**Prompt:**
Scan the records below for the line containing "A12L/I15Y with target" and the line containing "## Mutant 6: D65W". Copy both, plus every line between, exactly.

(Saved entries)
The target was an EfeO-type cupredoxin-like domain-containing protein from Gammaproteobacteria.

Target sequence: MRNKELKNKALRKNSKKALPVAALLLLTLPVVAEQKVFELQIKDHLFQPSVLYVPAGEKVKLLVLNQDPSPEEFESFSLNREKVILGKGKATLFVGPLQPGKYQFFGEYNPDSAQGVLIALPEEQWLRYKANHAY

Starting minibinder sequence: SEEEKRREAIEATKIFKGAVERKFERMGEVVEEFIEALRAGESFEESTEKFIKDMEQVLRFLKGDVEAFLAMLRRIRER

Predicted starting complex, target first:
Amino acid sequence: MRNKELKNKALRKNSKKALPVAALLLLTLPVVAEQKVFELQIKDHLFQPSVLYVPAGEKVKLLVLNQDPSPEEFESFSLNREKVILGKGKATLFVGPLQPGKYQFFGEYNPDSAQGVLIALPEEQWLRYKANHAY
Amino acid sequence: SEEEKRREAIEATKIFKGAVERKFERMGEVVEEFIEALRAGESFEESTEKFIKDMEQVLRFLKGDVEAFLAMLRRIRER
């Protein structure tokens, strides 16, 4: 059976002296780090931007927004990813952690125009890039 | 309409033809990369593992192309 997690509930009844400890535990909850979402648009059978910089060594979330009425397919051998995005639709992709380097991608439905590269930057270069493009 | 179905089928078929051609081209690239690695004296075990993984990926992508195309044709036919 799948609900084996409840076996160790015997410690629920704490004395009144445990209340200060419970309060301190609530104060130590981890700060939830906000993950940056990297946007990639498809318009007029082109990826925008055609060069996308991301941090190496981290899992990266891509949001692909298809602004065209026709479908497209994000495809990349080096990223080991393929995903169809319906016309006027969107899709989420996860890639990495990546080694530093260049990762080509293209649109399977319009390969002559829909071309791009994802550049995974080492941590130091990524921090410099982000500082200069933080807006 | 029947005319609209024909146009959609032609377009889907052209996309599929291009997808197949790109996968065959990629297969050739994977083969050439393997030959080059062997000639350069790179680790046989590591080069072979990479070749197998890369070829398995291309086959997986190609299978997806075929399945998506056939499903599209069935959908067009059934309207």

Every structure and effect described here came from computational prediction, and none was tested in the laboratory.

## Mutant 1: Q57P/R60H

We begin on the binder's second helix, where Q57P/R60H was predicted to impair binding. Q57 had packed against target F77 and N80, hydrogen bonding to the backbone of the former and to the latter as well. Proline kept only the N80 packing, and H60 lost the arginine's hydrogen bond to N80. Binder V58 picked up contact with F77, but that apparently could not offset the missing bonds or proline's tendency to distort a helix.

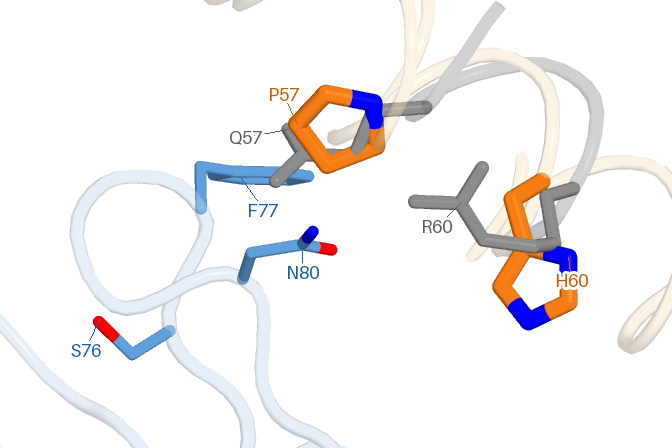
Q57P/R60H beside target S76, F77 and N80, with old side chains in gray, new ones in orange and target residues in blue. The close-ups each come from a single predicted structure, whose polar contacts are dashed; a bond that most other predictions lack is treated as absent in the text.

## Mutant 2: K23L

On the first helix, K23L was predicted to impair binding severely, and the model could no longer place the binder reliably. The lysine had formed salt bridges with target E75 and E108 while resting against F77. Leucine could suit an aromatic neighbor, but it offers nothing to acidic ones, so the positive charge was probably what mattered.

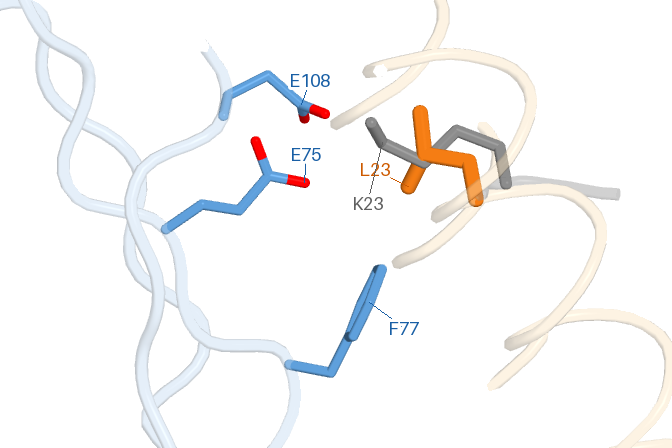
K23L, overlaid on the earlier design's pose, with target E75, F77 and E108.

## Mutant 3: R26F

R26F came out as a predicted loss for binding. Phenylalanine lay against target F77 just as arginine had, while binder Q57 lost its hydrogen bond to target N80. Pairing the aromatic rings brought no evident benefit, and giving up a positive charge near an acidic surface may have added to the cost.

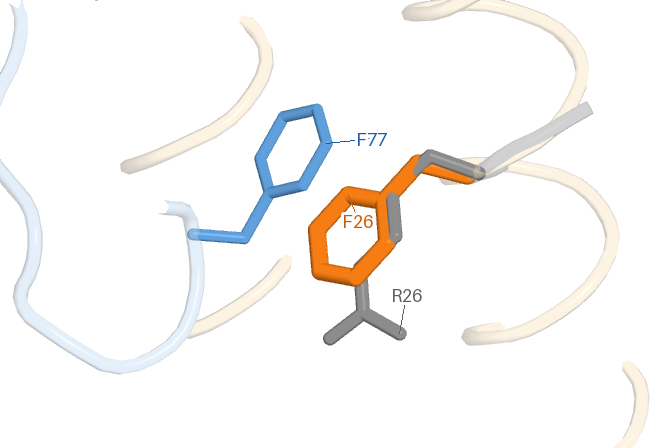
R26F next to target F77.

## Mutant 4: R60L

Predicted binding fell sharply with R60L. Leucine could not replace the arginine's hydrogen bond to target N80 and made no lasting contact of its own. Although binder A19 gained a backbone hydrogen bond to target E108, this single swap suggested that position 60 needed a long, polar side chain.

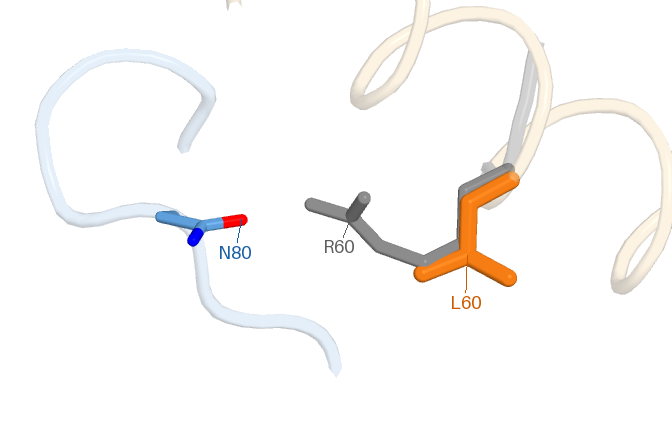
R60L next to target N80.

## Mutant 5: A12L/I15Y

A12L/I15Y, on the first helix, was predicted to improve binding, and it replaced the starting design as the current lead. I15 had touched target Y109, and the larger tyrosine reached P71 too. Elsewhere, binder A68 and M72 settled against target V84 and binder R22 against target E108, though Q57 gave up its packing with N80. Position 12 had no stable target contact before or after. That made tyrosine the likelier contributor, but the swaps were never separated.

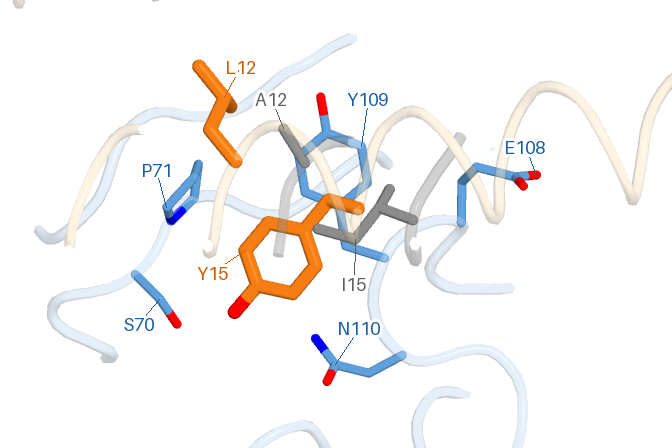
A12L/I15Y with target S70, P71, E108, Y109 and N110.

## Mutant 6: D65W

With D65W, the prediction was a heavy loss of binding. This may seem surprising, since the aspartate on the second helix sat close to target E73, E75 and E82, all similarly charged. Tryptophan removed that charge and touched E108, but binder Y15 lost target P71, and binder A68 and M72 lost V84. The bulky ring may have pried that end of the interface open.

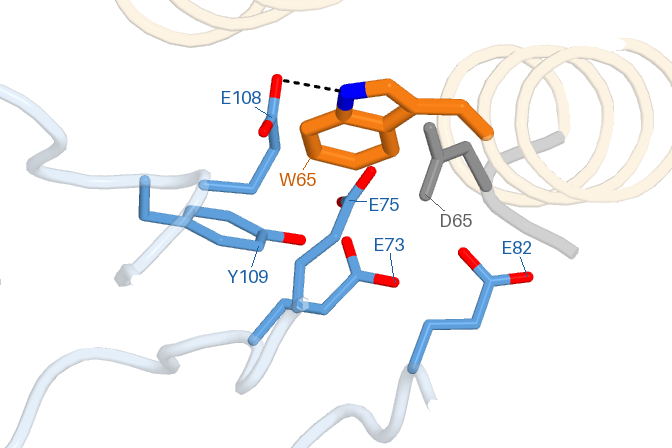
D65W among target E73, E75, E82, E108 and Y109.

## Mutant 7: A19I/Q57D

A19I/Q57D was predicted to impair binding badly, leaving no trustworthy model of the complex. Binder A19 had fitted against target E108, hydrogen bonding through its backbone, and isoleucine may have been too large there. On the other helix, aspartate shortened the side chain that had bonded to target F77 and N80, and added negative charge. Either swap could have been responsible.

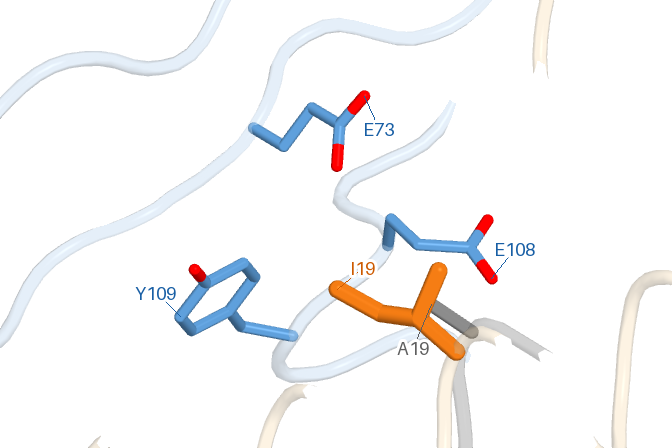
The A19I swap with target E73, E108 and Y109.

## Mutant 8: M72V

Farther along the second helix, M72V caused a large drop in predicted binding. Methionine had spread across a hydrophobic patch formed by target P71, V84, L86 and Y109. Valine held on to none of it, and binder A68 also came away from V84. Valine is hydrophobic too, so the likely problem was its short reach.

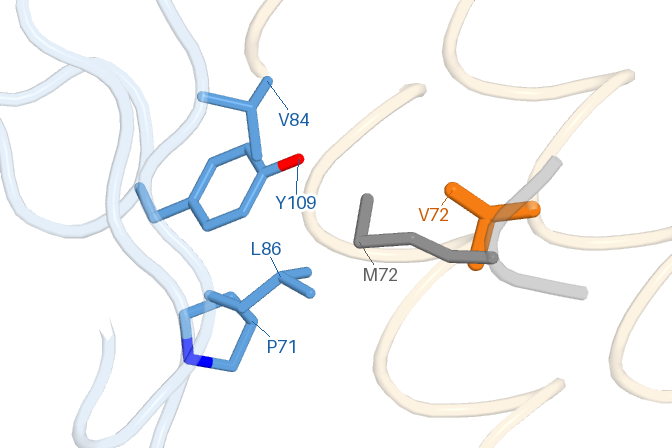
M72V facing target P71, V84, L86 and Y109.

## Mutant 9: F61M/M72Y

**Task result:**
A12L/I15Y with target S70, P71, E108, Y109 and N110.

## Mutant 6: D65W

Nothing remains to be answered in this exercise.